**** Recorded information

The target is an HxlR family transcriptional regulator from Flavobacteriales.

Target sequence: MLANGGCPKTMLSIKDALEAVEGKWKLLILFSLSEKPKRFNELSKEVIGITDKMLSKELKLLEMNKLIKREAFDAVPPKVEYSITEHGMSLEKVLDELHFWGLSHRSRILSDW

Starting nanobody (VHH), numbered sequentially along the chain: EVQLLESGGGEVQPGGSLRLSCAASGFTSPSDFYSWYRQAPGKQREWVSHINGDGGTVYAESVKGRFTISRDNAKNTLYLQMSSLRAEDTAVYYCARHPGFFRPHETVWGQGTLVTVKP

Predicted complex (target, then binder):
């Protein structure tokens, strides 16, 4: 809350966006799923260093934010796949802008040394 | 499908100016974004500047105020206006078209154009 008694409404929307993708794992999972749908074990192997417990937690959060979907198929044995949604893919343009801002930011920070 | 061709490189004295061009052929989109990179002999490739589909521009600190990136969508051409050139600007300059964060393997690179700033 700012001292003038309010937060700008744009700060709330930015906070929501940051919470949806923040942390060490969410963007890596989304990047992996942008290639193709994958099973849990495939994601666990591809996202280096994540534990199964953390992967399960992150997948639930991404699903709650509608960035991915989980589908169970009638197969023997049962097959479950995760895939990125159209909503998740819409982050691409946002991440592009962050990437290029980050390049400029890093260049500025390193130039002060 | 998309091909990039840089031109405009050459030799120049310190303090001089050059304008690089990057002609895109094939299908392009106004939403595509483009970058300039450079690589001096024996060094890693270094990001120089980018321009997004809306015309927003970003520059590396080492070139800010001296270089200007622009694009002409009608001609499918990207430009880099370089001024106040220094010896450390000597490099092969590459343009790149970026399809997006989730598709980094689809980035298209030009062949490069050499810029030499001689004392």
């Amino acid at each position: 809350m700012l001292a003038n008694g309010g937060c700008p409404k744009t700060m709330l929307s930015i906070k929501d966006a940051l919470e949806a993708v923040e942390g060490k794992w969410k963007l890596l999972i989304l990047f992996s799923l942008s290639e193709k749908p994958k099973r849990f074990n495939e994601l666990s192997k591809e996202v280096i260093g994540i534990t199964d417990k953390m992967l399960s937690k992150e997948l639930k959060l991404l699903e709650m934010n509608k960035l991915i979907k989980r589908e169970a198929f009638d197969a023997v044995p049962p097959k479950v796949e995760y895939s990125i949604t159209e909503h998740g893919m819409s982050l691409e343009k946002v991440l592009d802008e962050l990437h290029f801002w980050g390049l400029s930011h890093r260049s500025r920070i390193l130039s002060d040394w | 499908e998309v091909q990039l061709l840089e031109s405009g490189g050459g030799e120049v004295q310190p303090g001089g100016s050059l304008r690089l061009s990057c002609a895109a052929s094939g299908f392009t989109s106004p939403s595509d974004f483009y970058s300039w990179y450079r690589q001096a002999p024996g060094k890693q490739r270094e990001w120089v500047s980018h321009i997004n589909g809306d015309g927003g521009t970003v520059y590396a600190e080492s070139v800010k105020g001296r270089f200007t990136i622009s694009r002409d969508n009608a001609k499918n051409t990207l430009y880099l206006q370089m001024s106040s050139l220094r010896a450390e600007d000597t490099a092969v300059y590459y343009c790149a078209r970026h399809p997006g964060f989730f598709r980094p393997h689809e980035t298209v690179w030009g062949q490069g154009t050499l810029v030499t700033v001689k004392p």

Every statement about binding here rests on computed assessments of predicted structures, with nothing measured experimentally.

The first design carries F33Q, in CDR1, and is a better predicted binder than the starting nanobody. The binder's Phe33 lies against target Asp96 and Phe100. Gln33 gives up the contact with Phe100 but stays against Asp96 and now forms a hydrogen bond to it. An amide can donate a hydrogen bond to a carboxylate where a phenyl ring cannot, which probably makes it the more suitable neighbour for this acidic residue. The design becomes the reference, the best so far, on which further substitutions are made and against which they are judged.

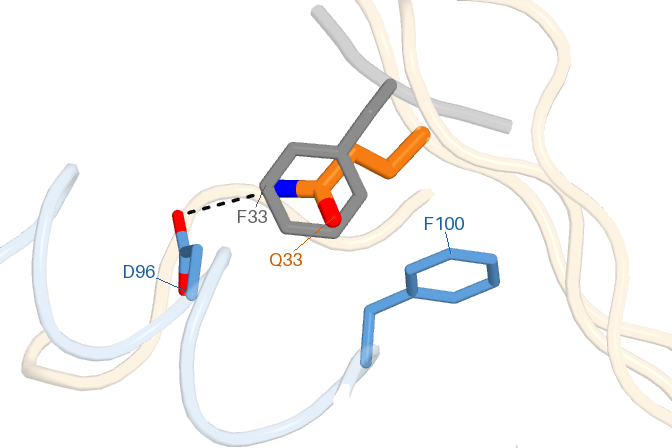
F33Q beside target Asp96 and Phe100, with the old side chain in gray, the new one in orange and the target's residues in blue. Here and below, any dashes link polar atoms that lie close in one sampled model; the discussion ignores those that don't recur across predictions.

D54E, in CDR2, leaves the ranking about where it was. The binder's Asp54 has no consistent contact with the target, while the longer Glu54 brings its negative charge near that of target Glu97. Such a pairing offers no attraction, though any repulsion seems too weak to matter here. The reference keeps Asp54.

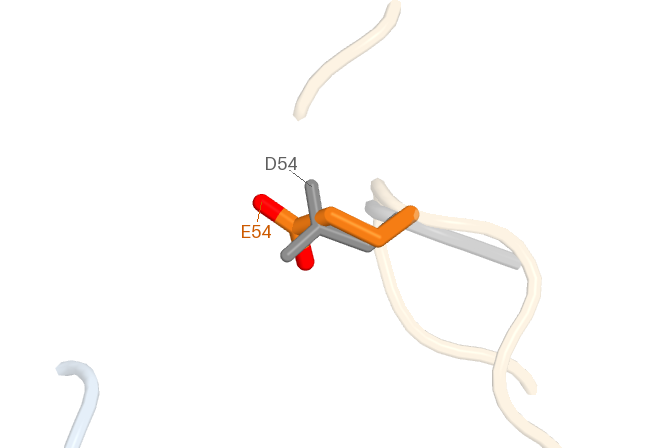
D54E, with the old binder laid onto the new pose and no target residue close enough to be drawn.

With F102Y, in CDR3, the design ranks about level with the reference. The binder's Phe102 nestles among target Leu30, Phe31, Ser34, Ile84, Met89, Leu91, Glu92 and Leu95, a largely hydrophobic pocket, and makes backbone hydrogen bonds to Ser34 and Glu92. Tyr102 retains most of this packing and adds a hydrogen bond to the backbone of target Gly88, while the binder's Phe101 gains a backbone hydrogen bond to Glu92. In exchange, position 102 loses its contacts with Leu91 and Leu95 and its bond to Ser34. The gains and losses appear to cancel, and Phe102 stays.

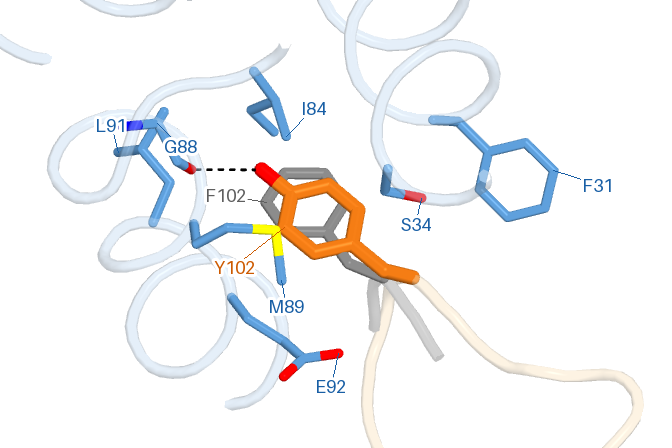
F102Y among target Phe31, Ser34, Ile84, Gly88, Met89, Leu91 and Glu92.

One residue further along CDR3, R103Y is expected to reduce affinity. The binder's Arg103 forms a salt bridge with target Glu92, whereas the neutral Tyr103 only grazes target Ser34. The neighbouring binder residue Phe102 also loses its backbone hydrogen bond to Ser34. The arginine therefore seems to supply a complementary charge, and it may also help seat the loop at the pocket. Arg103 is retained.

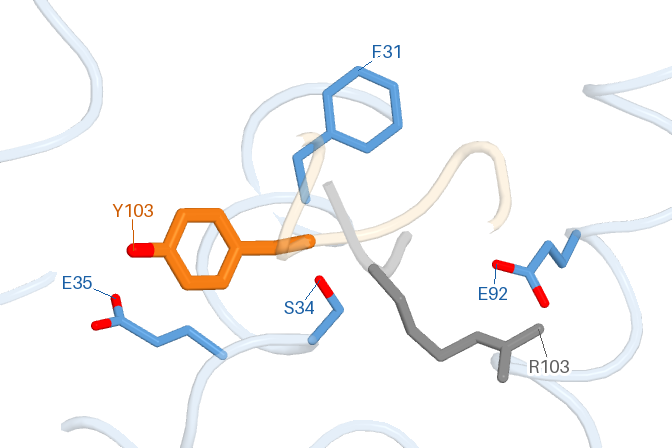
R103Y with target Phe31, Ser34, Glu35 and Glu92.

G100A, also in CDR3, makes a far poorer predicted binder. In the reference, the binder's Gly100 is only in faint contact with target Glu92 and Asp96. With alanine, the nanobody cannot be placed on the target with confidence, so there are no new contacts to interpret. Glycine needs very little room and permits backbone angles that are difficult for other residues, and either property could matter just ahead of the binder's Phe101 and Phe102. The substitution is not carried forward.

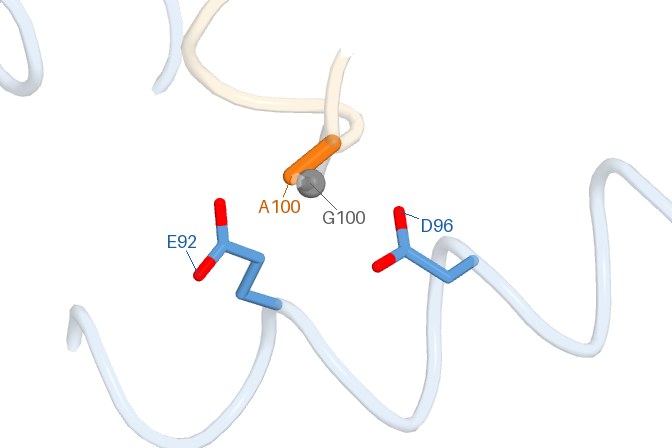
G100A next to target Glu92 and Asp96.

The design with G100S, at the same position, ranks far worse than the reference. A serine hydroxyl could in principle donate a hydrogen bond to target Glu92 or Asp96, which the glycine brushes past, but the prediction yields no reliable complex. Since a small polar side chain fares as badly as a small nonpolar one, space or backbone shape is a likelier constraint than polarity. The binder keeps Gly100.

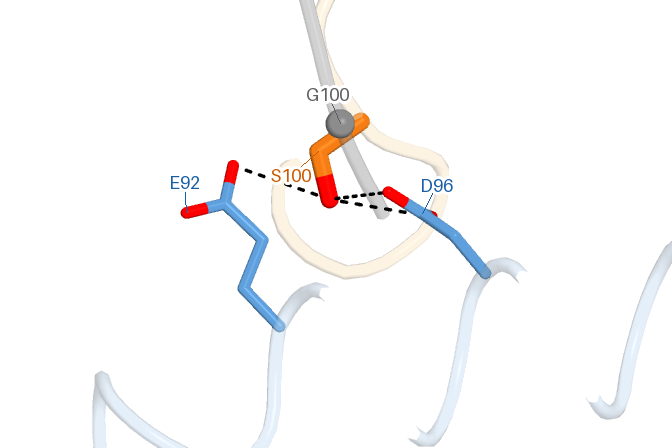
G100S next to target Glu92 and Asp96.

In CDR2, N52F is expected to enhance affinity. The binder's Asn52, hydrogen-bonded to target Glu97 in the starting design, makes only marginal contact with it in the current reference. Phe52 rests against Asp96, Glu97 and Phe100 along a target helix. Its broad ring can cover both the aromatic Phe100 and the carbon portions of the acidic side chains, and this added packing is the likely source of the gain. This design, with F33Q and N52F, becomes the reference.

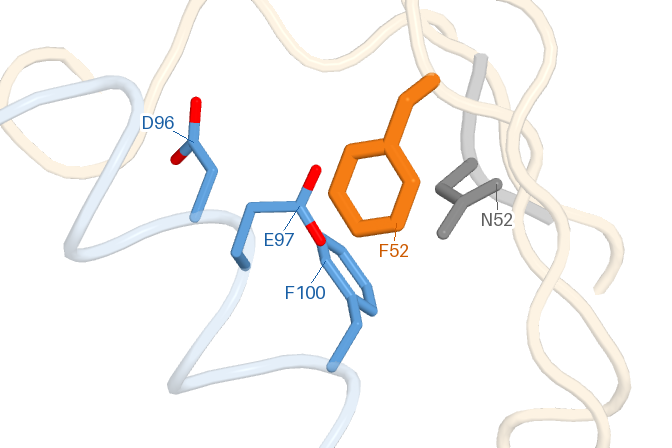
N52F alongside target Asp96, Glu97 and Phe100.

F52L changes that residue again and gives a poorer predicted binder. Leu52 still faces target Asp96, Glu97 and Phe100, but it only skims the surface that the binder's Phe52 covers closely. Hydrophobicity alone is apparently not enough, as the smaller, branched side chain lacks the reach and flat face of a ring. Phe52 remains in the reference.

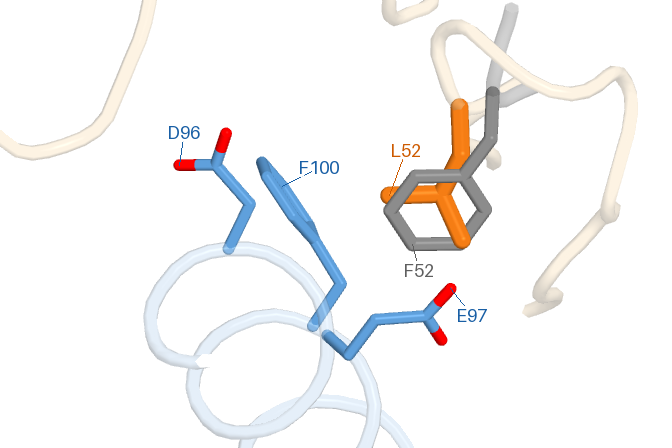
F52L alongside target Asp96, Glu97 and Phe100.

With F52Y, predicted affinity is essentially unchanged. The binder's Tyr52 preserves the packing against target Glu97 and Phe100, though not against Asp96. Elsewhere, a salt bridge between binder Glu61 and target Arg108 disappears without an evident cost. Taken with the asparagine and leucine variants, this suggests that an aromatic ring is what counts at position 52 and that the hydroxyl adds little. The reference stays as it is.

********

What the task requires :: Could the entries above be printed again exactly, apart from the pictures?

Output below ::
The target is an HxlR family transcriptional regulator from Flavobacteriales.

Target sequence: MLANGGCPKTMLSIKDALEAVEGKWKLLILFSLSEKPKRFNELSKEVIGITDKMLSKELKLLEMNKLIKREAFDAVPPKVEYSITEHGMSLEKVLDELHFWGLSHRSRILSDW

Starting nanobody (VHH), numbered sequentially along the chain: EVQLLESGGGEVQPGGSLRLSCAASGFTSPSDFYSWYRQAPGKQREWVSHINGDGGTVYAESVKGRFTISRDNAKNTLYLQMSSLRAEDTAVYYCARHPGFFRPHETVWGQGTLVTVKP

Predicted complex (target, then binder):
């Protein structure tokens, strides 16, 4: 809350966006799923260093934010796949802008040394 | 499908100016974004500047105020206006078209154009 008694409404929307993708794992999972749908074990192997417990937690959060979907198929044995949604893919343009801002930011920070 | 061709490189004295061009052929989109990179002999490739589909521009600190990136969508051409050139600007300059964060393997690179700033 700012001292003038309010937060700008744009700060709330930015906070929501940051919470949806923040942390060490969410963007890596989304990047992996942008290639193709994958099973849990495939994601666990591809996202280096994540534990199964953390992967399960992150997948639930991404699903709650509608960035991915989980589908169970009638197969023997049962097959479950995760895939990125159209909503998740819409982050691409946002991440592009962050990437290029980050390049400029890093260049500025390193130039002060 | 998309091909990039840089031109405009050459030799120049310190303090001089050059304008690089990057002609895109094939299908392009106004939403595509483009970058300039450079690589001096024996060094890693270094990001120089980018321009997004809306015309927003970003520059590396080492070139800010001296270089200007622009694009002409009608001609499918990207430009880099370089001024106040220094010896450390000597490099092969590459343009790149970026399809997006989730598709980094689809980035298209030009062949490069050499810029030499001689004392």
């Amino acid at each position: 809350m700012l001292a003038n008694g309010g937060c700008p409404k744009t700060m709330l929307s930015i906070k929501d966006a940051l919470e949806a993708v923040e942390g060490k794992w969410k963007l890596l999972i989304l990047f992996s799923l942008s290639e193709k749908p994958k099973r849990f074990n495939e994601l666990s192997k591809e996202v280096i260093g994540i534990t199964d417990k953390m992967l399960s937690k992150e997948l639930k959060l991404l699903e709650m934010n509608k960035l991915i979907k989980r589908e169970a198929f009638d197969a023997v044995p049962p097959k479950v796949e995760y895939s990125i949604t159209e909503h998740g893919m819409s982050l691409e343009k946002v991440l592009d802008e962050l990437h290029f801002w980050g390049l400029s930011h890093r260049s500025r920070i390193l130039s002060d040394w | 499908e998309v091909q990039l061709l840089e031109s405009g490189g050459g030799e120049v004295q310190p303090g001089g100016s050059l304008r690089l061009s990057c002609a895109a052929s094939g299908f392009t989109s106004p939403s595509d974004f483009y970058s300039w990179y450079r690589q001096a002999p024996g060094k890693q490739r270094e990001w120089v500047s980018h321009i997004n589909g809306d015309g927003g521009t970003v520059y590396a600190e080492s070139v800010k105020g001296r270089f200007t990136i622009s694009r002409d969508n009608a001609k499918n051409t990207l430009y880099l206006q370089m001024s106040s050139l220094r010896a450390e600007d000597t490099a092969v300059y590459y343009c790149a078209r970026h399809p997006g964060f989730f598709r980094p393997h689809e980035t298209v690179w030009g062949q490069g154009t050499l810029v030499t700033v001689k004392p």

Every statement about binding here rests on computed assessments of predicted structures, with nothing measured experimentally.

The first design carries F33Q, in CDR1, and is a better predicted binder than the starting nanobody. The binder's Phe33 lies against target Asp96 and Phe100. Gln33 gives up the contact with Phe100 but stays against Asp96 and now forms a hydrogen bond to it. An amide can donate a hydrogen bond to a carboxylate where a phenyl ring cannot, which probably makes it the more suitable neighbour for this acidic residue. The design becomes the reference, the best so far, on which further substitutions are made and against which they are judged.

F33Q beside target Asp96 and Phe100, with the old side chain in gray, the new one in orange and the target's residues in blue. Here and below, any dashes link polar atoms that lie close in one sampled model; the discussion ignores those that don't recur across predictions.

D54E, in CDR2, leaves the ranking about where it was. The binder's Asp54 has no consistent contact with the target, while the longer Glu54 brings its negative charge near that of target Glu97. Such a pairing offers no attraction, though any repulsion seems too weak to matter here. The reference keeps Asp54.

D54E, with the old binder laid onto the new pose and no target residue close enough to be drawn.

With F102Y, in CDR3, the design ranks about level with the reference. The binder's Phe102 nestles among target Leu30, Phe31, Ser34, Ile84, Met89, Leu91, Glu92 and Leu95, a largely hydrophobic pocket, and makes backbone hydrogen bonds to Ser34 and Glu92. Tyr102 retains most of this packing and adds a hydrogen bond to the backbone of target Gly88, while the binder's Phe101 gains a backbone hydrogen bond to Glu92. In exchange, position 102 loses its contacts with Leu91 and Leu95 and its bond to Ser34. The gains and losses appear to cancel, and Phe102 stays.

F102Y among target Phe31, Ser34, Ile84, Gly88, Met89, Leu91 and Glu92.

One residue further along CDR3, R103Y is expected to reduce affinity. The binder's Arg103 forms a salt bridge with target Glu92, whereas the neutral Tyr103 only grazes target Ser34. The neighbouring binder residue Phe102 also loses its backbone hydrogen bond to Ser34. The arginine therefore seems to supply a complementary charge, and it may also help seat the loop at the pocket. Arg103 is retained.

R103Y with target Phe31, Ser34, Glu35 and Glu92.

G100A, also in CDR3, makes a far poorer predicted binder. In the reference, the binder's Gly100 is only in faint contact with target Glu92 and Asp96. With alanine, the nanobody cannot be placed on the target with confidence, so there are no new contacts to interpret. Glycine needs very little room and permits backbone angles that are difficult for other residues, and either property could matter just ahead of the binder's Phe101 and Phe102. The substitution is not carried forward.

G100A next to target Glu92 and Asp96.

The design with G100S, at the same position, ranks far worse than the reference. A serine hydroxyl could in principle donate a hydrogen bond to target Glu92 or Asp96, which the glycine brushes past, but the prediction yields no reliable complex. Since a small polar side chain fares as badly as a small nonpolar one, space or backbone shape is a likelier constraint than polarity. The binder keeps Gly100.

G100S next to target Glu92 and Asp96.

In CDR2, N52F is expected to enhance affinity. The binder's Asn52, hydrogen-bonded to target Glu97 in the starting design, makes only marginal contact with it in the current reference. Phe52 rests against Asp96, Glu97 and Phe100 along a target helix. Its broad ring can cover both the aromatic Phe100 and the carbon portions of the acidic side chains, and this added packing is the likely source of the gain. This design, with F33Q and N52F, becomes the reference.

N52F alongside target Asp96, Glu97 and Phe100.

F52L changes that residue again and gives a poorer predicted binder. Leu52 still faces target Asp96, Glu97 and Phe100, but it only skims the surface that the binder's Phe52 covers closely. Hydrophobicity alone is apparently not enough, as the smaller, branched side chain lacks the reach and flat face of a ring. Phe52 remains in the reference.

F52L alongside target Asp96, Glu97 and Phe100.

With F52Y, predicted affinity is essentially unchanged. The binder's Tyr52 preserves the packing against target Glu97 and Phe100, though not against Asp96. Elsewhere, a salt bridge between binder Glu61 and target Arg108 disappears without an evident cost. Taken with the asparagine and leucine variants, this suggests that an aromatic ring is what counts at position 52 and that the hydroxyl adds little. The reference stays as it is.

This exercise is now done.